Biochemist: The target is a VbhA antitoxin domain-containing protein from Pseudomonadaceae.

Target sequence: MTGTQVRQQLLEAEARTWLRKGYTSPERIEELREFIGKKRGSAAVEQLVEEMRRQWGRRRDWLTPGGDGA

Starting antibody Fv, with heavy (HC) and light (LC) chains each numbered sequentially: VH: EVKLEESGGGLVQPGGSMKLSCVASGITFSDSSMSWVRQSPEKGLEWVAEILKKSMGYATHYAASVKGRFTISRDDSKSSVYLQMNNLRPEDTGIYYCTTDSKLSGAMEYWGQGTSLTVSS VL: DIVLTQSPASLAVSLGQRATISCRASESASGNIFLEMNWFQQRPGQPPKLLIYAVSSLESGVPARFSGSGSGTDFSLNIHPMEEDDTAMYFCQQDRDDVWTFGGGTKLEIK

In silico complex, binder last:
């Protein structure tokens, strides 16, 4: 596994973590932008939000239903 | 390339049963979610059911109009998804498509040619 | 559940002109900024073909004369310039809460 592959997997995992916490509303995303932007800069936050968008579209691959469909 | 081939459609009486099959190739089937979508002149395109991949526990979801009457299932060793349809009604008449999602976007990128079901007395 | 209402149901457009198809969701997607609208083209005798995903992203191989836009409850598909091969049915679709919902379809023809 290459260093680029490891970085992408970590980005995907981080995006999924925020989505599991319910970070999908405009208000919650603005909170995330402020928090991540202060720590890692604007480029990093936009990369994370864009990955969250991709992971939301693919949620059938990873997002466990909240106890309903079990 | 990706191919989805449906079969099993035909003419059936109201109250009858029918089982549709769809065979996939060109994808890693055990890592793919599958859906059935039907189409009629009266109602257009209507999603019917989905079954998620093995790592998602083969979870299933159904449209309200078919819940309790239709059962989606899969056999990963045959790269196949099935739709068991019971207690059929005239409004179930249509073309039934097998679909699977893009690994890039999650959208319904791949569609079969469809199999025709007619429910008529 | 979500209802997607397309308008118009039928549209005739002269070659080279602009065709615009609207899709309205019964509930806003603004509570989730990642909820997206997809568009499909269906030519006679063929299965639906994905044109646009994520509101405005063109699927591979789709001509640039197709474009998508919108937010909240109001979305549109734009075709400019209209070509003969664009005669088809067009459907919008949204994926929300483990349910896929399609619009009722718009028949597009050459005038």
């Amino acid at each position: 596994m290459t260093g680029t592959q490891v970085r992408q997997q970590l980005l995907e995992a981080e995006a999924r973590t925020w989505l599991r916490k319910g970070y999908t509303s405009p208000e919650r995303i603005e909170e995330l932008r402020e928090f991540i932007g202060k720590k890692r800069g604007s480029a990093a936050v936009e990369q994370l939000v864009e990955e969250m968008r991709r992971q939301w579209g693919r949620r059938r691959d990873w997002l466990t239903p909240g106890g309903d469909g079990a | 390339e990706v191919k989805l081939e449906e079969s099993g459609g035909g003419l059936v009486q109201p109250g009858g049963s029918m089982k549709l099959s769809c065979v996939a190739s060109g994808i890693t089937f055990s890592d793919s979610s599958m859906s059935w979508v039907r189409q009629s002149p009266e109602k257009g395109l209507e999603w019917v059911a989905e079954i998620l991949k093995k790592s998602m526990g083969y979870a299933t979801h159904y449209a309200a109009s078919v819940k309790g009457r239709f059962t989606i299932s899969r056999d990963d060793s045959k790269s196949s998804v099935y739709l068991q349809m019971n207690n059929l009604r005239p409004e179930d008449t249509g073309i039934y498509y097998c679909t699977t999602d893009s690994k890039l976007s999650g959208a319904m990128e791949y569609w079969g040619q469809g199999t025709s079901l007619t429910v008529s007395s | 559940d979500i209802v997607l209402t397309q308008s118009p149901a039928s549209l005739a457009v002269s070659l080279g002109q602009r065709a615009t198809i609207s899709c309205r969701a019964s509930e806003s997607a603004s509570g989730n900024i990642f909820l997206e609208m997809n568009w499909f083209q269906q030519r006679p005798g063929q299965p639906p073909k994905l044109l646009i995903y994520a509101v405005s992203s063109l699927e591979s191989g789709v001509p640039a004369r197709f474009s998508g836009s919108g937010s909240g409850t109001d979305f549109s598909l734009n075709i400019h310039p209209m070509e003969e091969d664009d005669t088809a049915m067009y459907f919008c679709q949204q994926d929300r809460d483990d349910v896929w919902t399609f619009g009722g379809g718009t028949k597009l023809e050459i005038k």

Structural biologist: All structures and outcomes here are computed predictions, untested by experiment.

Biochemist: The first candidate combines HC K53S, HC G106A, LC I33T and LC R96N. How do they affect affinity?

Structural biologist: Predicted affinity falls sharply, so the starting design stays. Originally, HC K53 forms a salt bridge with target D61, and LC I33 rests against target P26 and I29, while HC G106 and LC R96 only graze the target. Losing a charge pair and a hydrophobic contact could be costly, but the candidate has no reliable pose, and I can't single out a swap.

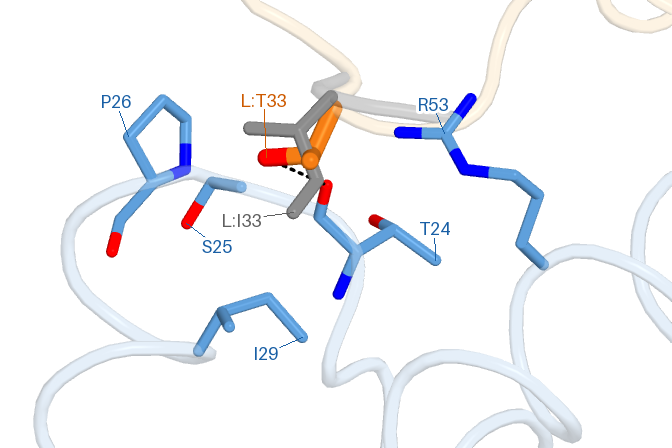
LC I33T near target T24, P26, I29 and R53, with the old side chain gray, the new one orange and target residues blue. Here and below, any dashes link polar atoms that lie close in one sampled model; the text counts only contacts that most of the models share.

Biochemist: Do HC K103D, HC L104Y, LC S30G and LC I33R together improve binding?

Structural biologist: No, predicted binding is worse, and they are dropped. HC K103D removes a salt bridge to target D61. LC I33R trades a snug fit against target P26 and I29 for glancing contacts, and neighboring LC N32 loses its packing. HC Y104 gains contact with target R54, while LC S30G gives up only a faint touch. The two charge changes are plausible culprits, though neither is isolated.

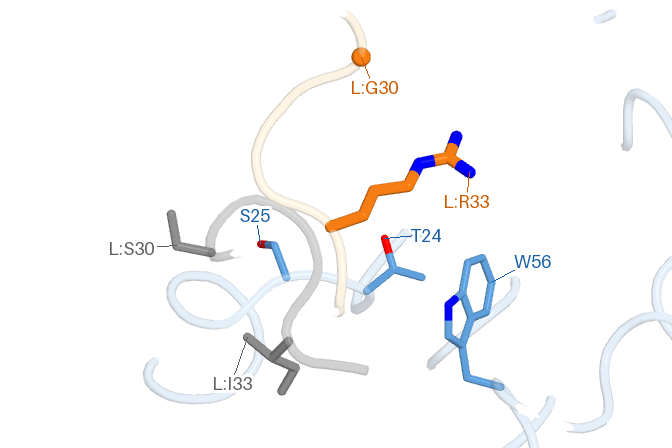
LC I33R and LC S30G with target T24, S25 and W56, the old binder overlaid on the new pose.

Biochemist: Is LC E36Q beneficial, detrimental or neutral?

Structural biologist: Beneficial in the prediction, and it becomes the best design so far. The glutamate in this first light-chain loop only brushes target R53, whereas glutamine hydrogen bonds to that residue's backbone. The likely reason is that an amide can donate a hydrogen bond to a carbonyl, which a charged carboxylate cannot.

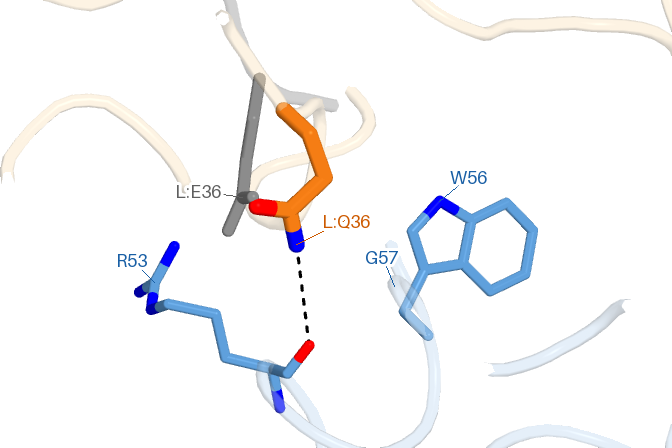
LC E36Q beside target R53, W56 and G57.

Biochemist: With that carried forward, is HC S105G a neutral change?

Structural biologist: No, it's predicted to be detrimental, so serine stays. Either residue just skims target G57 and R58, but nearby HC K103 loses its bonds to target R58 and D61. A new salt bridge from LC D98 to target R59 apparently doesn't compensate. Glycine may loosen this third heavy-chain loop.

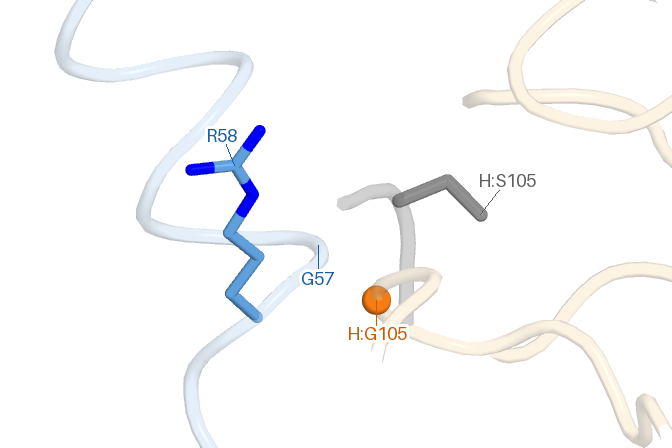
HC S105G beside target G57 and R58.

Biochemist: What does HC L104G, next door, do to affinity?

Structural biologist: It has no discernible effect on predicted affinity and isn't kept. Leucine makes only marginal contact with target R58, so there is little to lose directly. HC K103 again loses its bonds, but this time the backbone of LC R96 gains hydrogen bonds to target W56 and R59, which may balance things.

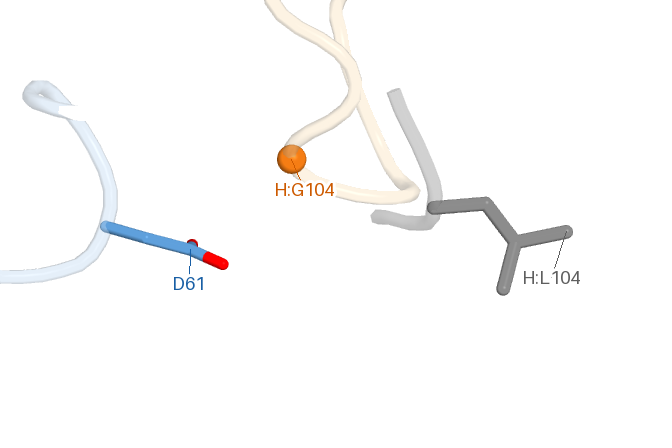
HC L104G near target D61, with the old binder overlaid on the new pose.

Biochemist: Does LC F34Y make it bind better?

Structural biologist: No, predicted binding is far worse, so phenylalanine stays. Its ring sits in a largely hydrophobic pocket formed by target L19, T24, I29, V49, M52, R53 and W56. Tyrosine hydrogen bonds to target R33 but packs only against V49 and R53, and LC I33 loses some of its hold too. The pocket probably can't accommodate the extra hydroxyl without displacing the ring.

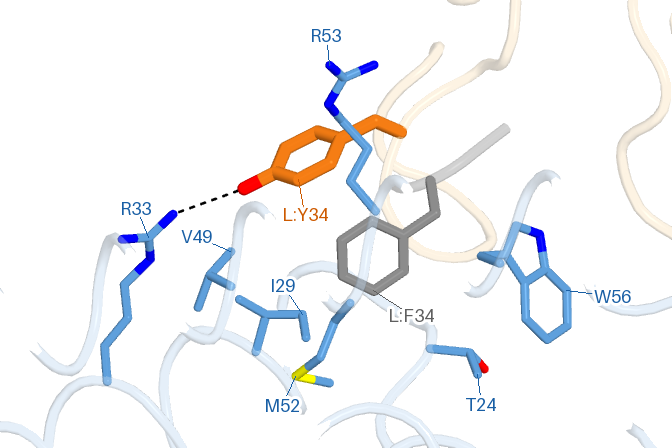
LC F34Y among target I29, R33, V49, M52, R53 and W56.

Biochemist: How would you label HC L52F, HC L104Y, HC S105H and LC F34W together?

What you need to do: Output, word for word, the full listing above, with no pictures.

Response:
Biochemist: The target is a VbhA antitoxin domain-containing protein from Pseudomonadaceae.

Target sequence: MTGTQVRQQLLEAEARTWLRKGYTSPERIEELREFIGKKRGSAAVEQLVEEMRRQWGRRRDWLTPGGDGA

Starting antibody Fv, with heavy (HC) and light (LC) chains each numbered sequentially: VH: EVKLEESGGGLVQPGGSMKLSCVASGITFSDSSMSWVRQSPEKGLEWVAEILKKSMGYATHYAASVKGRFTISRDDSKSSVYLQMNNLRPEDTGIYYCTTDSKLSGAMEYWGQGTSLTVSS VL: DIVLTQSPASLAVSLGQRATISCRASESASGNIFLEMNWFQQRPGQPPKLLIYAVSSLESGVPARFSGSGSGTDFSLNIHPMEEDDTAMYFCQQDRDDVWTFGGGTKLEIK

In silico complex, binder last:
């Protein structure tokens, strides 16, 4: 596994973590932008939000239903 | 390339049963979610059911109009998804498509040619 | 559940002109900024073909004369310039809460 592959997997995992916490509303995303932007800069936050968008579209691959469909 | 081939459609009486099959190739089937979508002149395109991949526990979801009457299932060793349809009604008449999602976007990128079901007395 | 209402149901457009198809969701997607609208083209005798995903992203191989836009409850598909091969049915679709919902379809023809 290459260093680029490891970085992408970590980005995907981080995006999924925020989505599991319910970070999908405009208000919650603005909170995330402020928090991540202060720590890692604007480029990093936009990369994370864009990955969250991709992971939301693919949620059938990873997002466990909240106890309903079990 | 990706191919989805449906079969099993035909003419059936109201109250009858029918089982549709769809065979996939060109994808890693055990890592793919599958859906059935039907189409009629009266109602257009209507999603019917989905079954998620093995790592998602083969979870299933159904449209309200078919819940309790239709059962989606899969056999990963045959790269196949099935739709068991019971207690059929005239409004179930249509073309039934097998679909699977893009690994890039999650959208319904791949569609079969469809199999025709007619429910008529 | 979500209802997607397309308008118009039928549209005739002269070659080279602009065709615009609207899709309205019964509930806003603004509570989730990642909820997206997809568009499909269906030519006679063929299965639906994905044109646009994520509101405005063109699927591979789709001509640039197709474009998508919108937010909240109001979305549109734009075709400019209209070509003969664009005669088809067009459907919008949204994926929300483990349910896929399609619009009722718009028949597009050459005038």
């Amino acid at each position: 596994m290459t260093g680029t592959q490891v970085r992408q997997q970590l980005l995907e995992a981080e995006a999924r973590t925020w989505l599991r916490k319910g970070y999908t509303s405009p208000e919650r995303i603005e909170e995330l932008r402020e928090f991540i932007g202060k720590k890692r800069g604007s480029a990093a936050v936009e990369q994370l939000v864009e990955e969250m968008r991709r992971q939301w579209g693919r949620r059938r691959d990873w997002l466990t239903p909240g106890g309903d469909g079990a | 390339e990706v191919k989805l081939e449906e079969s099993g459609g035909g003419l059936v009486q109201p109250g009858g049963s029918m089982k549709l099959s769809c065979v996939a190739s060109g994808i890693t089937f055990s890592d793919s979610s599958m859906s059935w979508v039907r189409q009629s002149p009266e109602k257009g395109l209507e999603w019917v059911a989905e079954i998620l991949k093995k790592s998602m526990g083969y979870a299933t979801h159904y449209a309200a109009s078919v819940k309790g009457r239709f059962t989606i299932s899969r056999d990963d060793s045959k790269s196949s998804v099935y739709l068991q349809m019971n207690n059929l009604r005239p409004e179930d008449t249509g073309i039934y498509y097998c679909t699977t999602d893009s690994k890039l976007s999650g959208a319904m990128e791949y569609w079969g040619q469809g199999t025709s079901l007619t429910v008529s007395s | 559940d979500i209802v997607l209402t397309q308008s118009p149901a039928s549209l005739a457009v002269s070659l080279g002109q602009r065709a615009t198809i609207s899709c309205r969701a019964s509930e806003s997607a603004s509570g989730n900024i990642f909820l997206e609208m997809n568009w499909f083209q269906q030519r006679p005798g063929q299965p639906p073909k994905l044109l646009i995903y994520a509101v405005s992203s063109l699927e591979s191989g789709v001509p640039a004369r197709f474009s998508g836009s919108g937010s909240g409850t109001d979305f549109s598909l734009n075709i400019h310039p209209m070509e003969e091969d664009d005669t088809a049915m067009y459907f919008c679709q949204q994926d929300r809460d483990d349910v896929w919902t399609f619009g009722g379809g718009t028949k597009l023809e050459i005038k």

Structural biologist: All structures and outcomes here are computed predictions, untested by experiment.

Biochemist: The first candidate combines HC K53S, HC G106A, LC I33T and LC R96N. How do they affect affinity?

Structural biologist: Predicted affinity falls sharply, so the starting design stays. Originally, HC K53 forms a salt bridge with target D61, and LC I33 rests against target P26 and I29, while HC G106 and LC R96 only graze the target. Losing a charge pair and a hydrophobic contact could be costly, but the candidate has no reliable pose, and I can't single out a swap.

LC I33T near target T24, P26, I29 and R53, with the old side chain gray, the new one orange and target residues blue. Here and below, any dashes link polar atoms that lie close in one sampled model; the text counts only contacts that most of the models share.

Biochemist: Do HC K103D, HC L104Y, LC S30G and LC I33R together improve binding?

Structural biologist: No, predicted binding is worse, and they are dropped. HC K103D removes a salt bridge to target D61. LC I33R trades a snug fit against target P26 and I29 for glancing contacts, and neighboring LC N32 loses its packing. HC Y104 gains contact with target R54, while LC S30G gives up only a faint touch. The two charge changes are plausible culprits, though neither is isolated.

LC I33R and LC S30G with target T24, S25 and W56, the old binder overlaid on the new pose.

Biochemist: Is LC E36Q beneficial, detrimental or neutral?

Structural biologist: Beneficial in the prediction, and it becomes the best design so far. The glutamate in this first light-chain loop only brushes target R53, whereas glutamine hydrogen bonds to that residue's backbone. The likely reason is that an amide can donate a hydrogen bond to a carbonyl, which a charged carboxylate cannot.

LC E36Q beside target R53, W56 and G57.

Biochemist: With that carried forward, is HC S105G a neutral change?

Structural biologist: No, it's predicted to be detrimental, so serine stays. Either residue just skims target G57 and R58, but nearby HC K103 loses its bonds to target R58 and D61. A new salt bridge from LC D98 to target R59 apparently doesn't compensate. Glycine may loosen this third heavy-chain loop.

HC S105G beside target G57 and R58.

Biochemist: What does HC L104G, next door, do to affinity?

Structural biologist: It has no discernible effect on predicted affinity and isn't kept. Leucine makes only marginal contact with target R58, so there is little to lose directly. HC K103 again loses its bonds, but this time the backbone of LC R96 gains hydrogen bonds to target W56 and R59, which may balance things.

HC L104G near target D61, with the old binder overlaid on the new pose.

Biochemist: Does LC F34Y make it bind better?

Structural biologist: No, predicted binding is far worse, so phenylalanine stays. Its ring sits in a largely hydrophobic pocket formed by target L19, T24, I29, V49, M52, R53 and W56. Tyrosine hydrogen bonds to target R33 but packs only against V49 and R53, and LC I33 loses some of its hold too. The pocket probably can't accommodate the extra hydroxyl without displacing the ring.

LC F34Y among target I29, R33, V49, M52, R53 and W56.

Biochemist: How would you label HC L52F, HC L104Y, HC S105H and LC F34W together?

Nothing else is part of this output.